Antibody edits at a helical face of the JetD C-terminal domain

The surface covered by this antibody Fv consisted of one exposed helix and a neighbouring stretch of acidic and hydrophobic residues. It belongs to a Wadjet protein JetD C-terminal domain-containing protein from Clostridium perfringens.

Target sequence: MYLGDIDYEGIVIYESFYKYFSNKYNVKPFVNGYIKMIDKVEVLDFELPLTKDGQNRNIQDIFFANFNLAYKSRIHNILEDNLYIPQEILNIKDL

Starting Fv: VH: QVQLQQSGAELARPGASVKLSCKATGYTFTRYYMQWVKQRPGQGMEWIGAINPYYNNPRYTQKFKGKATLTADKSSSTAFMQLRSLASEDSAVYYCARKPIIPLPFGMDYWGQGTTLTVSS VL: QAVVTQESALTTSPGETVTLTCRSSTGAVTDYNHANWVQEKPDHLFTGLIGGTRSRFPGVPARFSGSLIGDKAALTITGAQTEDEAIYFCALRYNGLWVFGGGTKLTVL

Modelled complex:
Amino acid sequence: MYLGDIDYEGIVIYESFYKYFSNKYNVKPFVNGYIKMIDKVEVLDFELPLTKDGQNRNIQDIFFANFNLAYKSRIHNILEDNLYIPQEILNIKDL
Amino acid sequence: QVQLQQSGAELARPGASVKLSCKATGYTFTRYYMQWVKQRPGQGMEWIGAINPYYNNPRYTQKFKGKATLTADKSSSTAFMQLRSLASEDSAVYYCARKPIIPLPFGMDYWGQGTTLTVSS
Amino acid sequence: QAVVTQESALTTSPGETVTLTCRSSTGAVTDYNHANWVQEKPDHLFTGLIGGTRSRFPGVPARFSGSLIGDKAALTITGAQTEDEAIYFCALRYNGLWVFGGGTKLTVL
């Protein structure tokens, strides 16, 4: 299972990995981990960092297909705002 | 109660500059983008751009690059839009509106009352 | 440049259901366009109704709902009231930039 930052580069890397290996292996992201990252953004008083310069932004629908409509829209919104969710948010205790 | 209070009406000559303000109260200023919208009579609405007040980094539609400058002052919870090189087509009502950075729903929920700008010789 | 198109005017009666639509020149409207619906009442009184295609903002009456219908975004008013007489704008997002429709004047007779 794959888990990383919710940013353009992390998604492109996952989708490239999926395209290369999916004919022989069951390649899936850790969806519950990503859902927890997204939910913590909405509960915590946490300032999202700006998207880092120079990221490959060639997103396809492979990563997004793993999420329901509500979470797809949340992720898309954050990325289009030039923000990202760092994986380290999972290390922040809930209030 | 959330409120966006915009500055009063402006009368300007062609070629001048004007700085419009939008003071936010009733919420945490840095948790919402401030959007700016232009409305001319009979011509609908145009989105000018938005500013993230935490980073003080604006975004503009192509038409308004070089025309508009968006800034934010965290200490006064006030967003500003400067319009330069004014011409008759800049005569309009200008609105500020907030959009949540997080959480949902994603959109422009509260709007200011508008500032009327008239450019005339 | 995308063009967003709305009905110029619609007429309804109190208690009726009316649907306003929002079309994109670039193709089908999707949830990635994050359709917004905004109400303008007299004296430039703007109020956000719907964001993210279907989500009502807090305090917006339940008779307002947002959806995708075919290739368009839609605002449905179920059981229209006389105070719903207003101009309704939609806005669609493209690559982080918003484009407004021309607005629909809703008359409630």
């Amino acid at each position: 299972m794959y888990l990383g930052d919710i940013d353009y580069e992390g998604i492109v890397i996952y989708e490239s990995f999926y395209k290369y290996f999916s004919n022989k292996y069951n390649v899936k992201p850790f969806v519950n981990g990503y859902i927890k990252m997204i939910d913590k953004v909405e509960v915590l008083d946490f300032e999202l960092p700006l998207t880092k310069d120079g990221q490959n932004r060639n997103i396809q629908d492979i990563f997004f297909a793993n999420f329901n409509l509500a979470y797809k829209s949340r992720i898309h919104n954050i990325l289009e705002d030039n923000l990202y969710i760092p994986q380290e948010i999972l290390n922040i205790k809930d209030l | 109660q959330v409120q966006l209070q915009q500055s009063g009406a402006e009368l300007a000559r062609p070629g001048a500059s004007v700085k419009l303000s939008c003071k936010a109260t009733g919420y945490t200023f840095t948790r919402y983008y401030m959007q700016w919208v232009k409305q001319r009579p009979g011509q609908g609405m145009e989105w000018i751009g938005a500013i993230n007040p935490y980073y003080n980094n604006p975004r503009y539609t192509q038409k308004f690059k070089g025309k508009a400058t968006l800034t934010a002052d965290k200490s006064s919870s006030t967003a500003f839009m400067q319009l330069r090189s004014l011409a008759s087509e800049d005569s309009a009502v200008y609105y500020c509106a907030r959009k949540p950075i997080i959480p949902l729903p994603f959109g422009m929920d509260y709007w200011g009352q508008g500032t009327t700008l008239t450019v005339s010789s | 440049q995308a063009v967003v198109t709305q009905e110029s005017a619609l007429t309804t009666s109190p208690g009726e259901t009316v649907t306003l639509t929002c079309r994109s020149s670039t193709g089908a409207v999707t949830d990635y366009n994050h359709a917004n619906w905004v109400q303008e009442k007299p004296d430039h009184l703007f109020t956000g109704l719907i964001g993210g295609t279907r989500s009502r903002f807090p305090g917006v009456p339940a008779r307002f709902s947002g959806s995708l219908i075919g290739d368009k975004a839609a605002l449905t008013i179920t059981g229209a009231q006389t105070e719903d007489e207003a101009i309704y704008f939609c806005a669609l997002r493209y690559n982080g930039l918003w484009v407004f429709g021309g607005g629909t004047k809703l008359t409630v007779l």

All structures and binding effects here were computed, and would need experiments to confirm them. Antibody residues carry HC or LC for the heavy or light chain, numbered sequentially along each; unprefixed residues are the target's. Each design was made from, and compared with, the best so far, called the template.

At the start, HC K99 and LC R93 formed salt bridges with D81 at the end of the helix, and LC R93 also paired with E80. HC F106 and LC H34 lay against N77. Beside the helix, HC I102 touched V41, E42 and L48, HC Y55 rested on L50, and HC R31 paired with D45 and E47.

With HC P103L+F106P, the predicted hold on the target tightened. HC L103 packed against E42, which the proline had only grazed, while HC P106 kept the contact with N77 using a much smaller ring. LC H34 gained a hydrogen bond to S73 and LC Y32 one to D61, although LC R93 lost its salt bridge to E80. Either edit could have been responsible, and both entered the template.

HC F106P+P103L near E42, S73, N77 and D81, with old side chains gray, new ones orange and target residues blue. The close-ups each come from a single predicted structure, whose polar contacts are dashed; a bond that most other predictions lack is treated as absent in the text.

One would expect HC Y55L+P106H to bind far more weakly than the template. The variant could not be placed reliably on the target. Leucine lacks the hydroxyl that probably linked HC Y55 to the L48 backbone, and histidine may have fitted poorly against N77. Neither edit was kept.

....................

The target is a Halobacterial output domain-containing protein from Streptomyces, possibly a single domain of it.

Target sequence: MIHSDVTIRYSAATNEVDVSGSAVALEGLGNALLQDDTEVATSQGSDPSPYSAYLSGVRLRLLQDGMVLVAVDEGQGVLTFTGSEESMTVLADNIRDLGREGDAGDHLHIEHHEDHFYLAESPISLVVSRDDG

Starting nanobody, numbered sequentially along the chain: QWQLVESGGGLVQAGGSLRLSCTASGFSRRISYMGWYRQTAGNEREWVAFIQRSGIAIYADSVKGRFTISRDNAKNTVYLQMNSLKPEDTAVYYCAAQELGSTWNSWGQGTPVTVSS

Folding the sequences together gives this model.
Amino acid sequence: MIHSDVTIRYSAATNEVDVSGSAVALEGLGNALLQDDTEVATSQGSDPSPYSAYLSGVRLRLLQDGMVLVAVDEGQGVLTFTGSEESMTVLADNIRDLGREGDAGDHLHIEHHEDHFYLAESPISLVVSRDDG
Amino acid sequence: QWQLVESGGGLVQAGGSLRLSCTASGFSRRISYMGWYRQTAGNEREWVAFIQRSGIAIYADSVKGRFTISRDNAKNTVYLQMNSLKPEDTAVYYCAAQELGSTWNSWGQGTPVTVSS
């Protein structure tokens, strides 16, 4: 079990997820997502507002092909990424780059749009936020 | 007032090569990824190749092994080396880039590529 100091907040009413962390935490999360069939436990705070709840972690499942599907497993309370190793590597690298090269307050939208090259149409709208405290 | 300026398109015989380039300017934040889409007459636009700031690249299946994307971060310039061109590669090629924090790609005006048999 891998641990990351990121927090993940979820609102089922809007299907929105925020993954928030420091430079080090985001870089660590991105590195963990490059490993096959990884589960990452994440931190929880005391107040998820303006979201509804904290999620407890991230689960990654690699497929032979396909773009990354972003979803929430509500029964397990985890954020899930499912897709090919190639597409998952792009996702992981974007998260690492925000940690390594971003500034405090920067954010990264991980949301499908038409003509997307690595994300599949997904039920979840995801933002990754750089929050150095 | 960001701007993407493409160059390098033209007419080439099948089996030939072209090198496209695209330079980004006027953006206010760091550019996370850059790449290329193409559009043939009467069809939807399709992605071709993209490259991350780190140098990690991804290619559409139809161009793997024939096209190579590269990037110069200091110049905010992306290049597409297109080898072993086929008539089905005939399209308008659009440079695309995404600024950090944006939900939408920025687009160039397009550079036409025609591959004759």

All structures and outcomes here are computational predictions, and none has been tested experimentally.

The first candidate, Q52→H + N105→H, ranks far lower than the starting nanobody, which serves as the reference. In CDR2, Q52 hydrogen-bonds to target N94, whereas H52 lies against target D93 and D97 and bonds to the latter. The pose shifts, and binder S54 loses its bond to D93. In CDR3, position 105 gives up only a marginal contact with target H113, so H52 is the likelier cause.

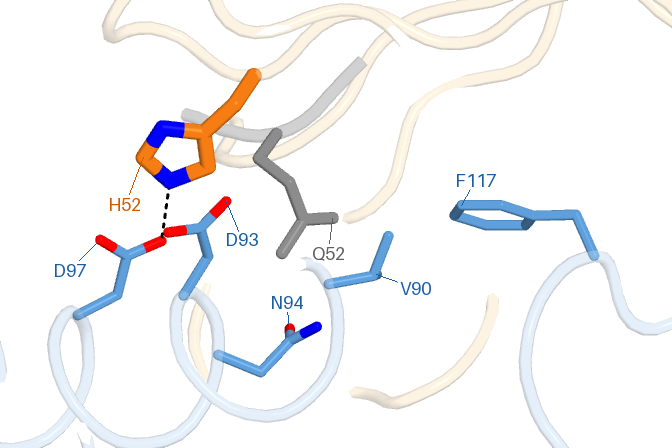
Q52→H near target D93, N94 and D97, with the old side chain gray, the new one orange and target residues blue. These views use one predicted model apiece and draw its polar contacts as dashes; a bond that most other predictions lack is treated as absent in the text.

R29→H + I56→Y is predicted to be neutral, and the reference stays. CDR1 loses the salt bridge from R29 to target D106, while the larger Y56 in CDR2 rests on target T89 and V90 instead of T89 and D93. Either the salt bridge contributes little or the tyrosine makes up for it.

....................

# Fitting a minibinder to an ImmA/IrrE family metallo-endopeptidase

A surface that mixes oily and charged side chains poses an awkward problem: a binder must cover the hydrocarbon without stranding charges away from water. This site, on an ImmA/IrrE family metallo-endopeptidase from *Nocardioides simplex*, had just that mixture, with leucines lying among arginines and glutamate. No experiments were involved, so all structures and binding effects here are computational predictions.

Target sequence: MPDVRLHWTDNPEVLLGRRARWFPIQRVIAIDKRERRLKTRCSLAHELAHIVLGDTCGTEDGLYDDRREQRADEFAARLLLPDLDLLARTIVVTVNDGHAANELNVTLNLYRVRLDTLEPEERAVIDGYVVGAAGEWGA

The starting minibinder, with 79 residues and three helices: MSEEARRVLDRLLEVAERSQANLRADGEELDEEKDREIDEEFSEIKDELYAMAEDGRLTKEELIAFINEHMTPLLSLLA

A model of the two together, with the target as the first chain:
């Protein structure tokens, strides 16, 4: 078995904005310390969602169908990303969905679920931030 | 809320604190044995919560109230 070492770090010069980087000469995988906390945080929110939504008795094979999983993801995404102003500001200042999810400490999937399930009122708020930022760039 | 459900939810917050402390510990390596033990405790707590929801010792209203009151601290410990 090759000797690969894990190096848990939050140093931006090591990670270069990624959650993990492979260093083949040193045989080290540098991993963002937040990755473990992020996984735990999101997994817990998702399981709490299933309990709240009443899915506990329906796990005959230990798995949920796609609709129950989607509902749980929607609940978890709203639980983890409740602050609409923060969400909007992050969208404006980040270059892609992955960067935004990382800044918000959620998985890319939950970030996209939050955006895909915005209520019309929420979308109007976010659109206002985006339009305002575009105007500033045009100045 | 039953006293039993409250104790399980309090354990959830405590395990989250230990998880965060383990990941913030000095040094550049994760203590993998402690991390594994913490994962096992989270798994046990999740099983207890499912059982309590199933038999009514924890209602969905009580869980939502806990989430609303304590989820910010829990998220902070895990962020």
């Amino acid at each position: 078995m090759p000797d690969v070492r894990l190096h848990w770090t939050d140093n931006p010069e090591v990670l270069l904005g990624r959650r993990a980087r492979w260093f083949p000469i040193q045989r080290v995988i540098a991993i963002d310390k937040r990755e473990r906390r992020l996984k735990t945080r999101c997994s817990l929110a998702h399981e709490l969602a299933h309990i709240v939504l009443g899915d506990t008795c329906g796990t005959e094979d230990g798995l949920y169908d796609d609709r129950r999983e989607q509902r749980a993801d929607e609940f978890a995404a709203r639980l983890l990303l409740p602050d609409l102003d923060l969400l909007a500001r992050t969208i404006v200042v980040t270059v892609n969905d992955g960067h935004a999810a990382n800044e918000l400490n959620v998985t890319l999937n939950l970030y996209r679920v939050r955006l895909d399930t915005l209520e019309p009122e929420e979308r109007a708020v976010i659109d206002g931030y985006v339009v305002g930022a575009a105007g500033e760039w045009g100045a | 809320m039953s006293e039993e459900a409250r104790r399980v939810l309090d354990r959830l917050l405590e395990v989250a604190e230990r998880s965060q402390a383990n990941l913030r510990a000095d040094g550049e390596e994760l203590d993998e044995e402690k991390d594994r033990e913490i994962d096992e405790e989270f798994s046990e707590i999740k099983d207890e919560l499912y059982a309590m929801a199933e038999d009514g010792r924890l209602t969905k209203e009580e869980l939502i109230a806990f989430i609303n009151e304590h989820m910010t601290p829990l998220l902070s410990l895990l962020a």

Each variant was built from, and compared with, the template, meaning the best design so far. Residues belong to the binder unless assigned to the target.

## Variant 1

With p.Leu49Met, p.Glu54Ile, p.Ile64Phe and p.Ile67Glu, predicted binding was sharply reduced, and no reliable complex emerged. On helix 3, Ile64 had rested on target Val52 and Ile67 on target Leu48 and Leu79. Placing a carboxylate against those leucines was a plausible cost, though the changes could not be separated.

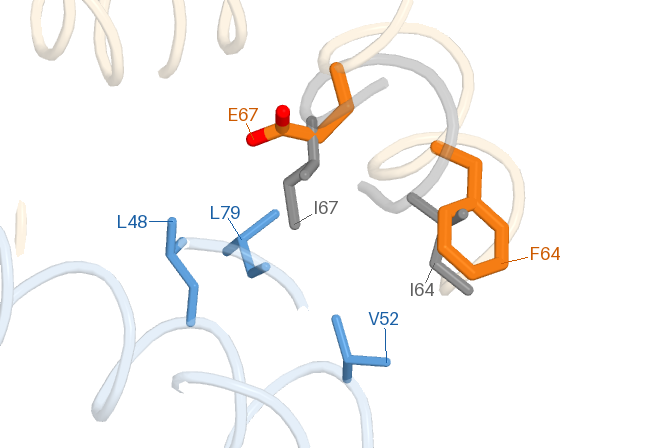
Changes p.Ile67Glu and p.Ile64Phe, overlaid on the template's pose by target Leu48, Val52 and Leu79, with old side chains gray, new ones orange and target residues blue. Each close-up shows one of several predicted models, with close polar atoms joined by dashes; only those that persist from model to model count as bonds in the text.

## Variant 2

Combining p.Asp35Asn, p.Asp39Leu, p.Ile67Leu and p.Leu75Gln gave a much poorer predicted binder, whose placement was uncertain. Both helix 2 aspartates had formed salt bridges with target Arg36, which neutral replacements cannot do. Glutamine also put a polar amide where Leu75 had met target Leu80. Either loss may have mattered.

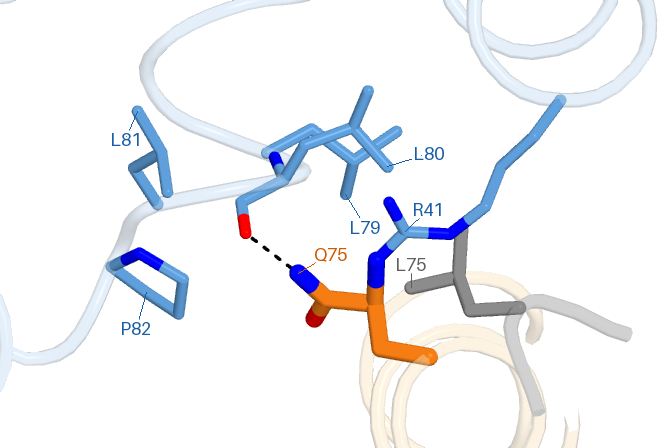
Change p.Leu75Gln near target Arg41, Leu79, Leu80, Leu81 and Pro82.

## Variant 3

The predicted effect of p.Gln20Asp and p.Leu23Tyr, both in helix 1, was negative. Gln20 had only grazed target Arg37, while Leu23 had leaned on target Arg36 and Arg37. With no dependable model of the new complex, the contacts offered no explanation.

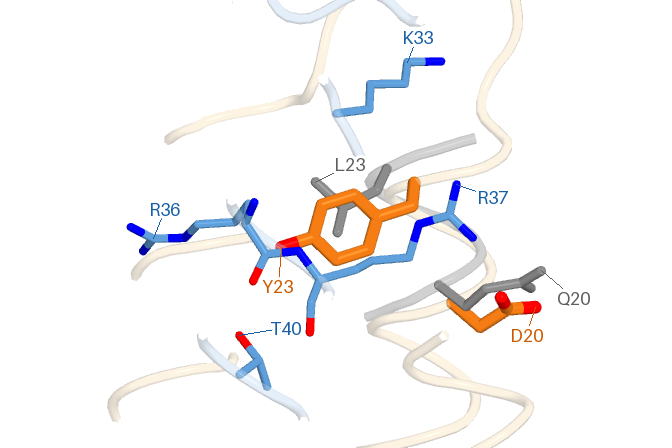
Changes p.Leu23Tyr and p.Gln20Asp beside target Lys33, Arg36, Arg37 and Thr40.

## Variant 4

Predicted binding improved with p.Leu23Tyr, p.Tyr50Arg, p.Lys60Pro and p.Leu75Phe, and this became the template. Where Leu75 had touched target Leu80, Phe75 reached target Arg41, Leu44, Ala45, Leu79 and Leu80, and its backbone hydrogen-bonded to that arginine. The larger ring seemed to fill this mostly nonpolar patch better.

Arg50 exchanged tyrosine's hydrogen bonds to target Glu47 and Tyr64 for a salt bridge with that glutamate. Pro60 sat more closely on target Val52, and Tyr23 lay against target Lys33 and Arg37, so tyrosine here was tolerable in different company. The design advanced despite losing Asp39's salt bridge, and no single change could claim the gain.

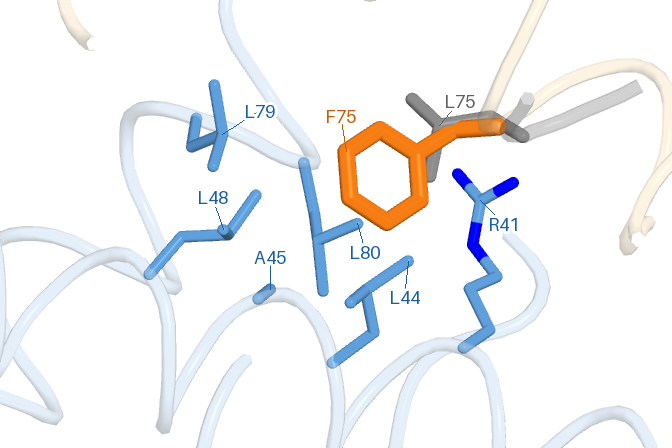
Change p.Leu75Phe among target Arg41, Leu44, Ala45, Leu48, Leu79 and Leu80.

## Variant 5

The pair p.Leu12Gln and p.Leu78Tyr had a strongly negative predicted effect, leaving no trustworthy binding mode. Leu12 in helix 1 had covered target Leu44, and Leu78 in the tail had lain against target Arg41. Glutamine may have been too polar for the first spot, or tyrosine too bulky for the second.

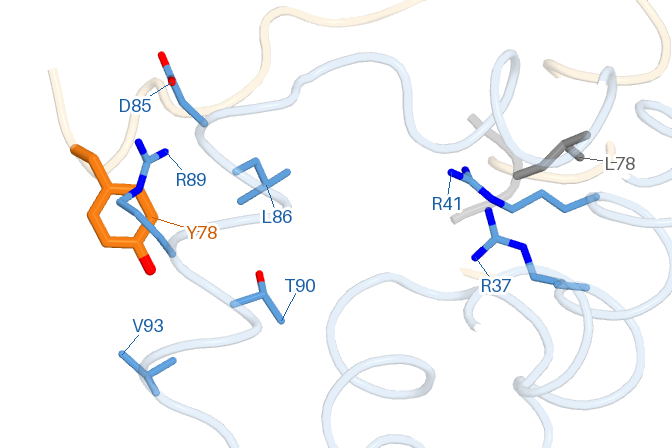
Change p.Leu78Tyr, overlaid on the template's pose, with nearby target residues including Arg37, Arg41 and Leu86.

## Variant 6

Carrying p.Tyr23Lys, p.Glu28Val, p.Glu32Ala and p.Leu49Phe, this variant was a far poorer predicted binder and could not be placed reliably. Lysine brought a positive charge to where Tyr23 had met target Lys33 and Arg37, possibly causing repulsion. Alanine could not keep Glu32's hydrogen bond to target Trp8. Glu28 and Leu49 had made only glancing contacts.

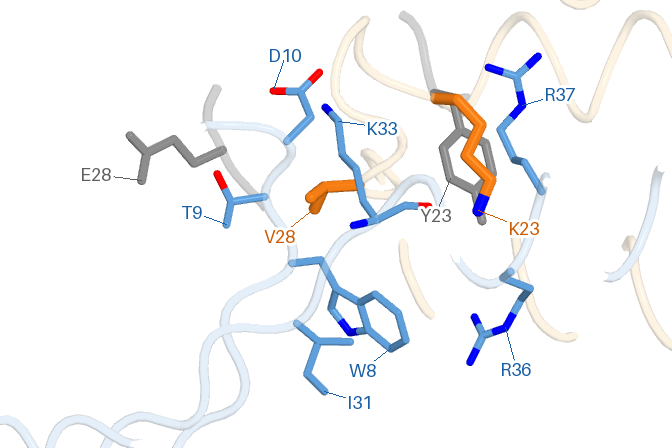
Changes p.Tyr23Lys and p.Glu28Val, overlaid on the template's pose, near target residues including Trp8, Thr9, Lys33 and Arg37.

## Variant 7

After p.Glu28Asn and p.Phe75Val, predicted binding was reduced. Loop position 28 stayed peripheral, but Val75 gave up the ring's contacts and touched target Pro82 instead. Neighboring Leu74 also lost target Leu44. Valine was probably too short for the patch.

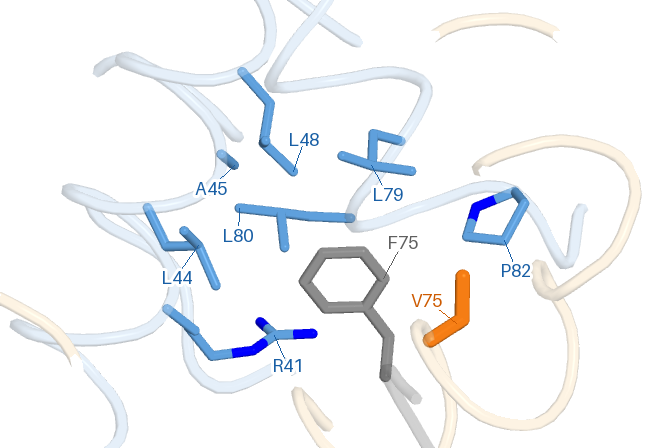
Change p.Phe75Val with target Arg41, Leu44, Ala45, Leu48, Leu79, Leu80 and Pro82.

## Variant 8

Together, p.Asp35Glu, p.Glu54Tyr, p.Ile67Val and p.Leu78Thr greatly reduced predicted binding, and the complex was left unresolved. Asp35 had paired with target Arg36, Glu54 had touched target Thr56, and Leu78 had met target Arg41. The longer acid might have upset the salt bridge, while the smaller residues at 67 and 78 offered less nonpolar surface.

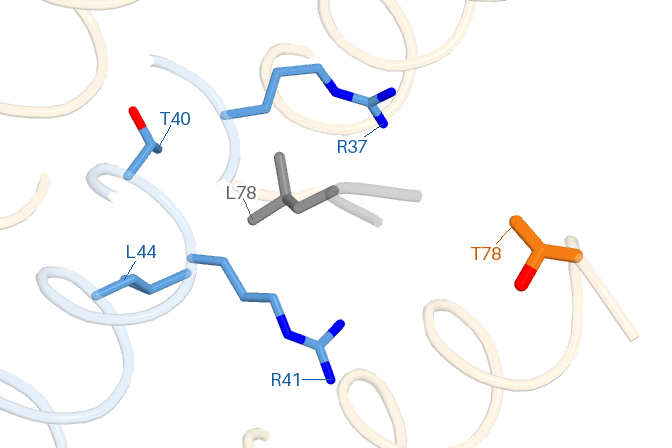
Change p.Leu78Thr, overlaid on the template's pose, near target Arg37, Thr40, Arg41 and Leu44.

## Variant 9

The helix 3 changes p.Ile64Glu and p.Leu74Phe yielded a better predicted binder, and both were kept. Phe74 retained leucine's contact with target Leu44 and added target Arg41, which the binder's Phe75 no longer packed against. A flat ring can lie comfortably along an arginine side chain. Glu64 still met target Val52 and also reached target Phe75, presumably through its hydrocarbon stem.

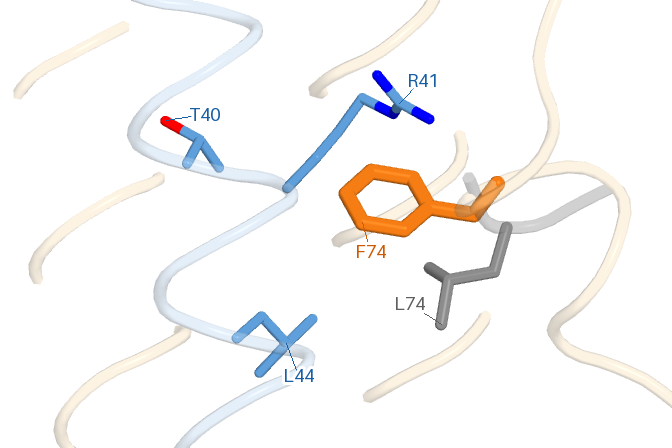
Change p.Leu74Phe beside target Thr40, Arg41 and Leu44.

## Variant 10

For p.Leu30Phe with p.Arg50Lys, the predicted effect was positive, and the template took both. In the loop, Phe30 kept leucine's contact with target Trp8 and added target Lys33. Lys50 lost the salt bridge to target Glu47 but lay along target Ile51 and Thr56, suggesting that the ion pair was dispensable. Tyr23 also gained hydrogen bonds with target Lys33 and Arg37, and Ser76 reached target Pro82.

....................

• THE TASK: Starting at the line above that holds "## Variant 6", repeat every line exactly down to and including the line that holds "## Variant 7", then stop. Do not carry over any pictures.

• SOLUTION TO THIS EXERCISE:
## Variant 6

Carrying p.Tyr23Lys, p.Glu28Val, p.Glu32Ala and p.Leu49Phe, this variant was a far poorer predicted binder and could not be placed reliably. Lysine brought a positive charge to where Tyr23 had met target Lys33 and Arg37, possibly causing repulsion. Alanine could not keep Glu32's hydrogen bond to target Trp8. Glu28 and Leu49 had made only glancing contacts.

Changes p.Tyr23Lys and p.Glu28Val, overlaid on the template's pose, near target residues including Trp8, Thr9, Lys33 and Arg37.

## Variant 7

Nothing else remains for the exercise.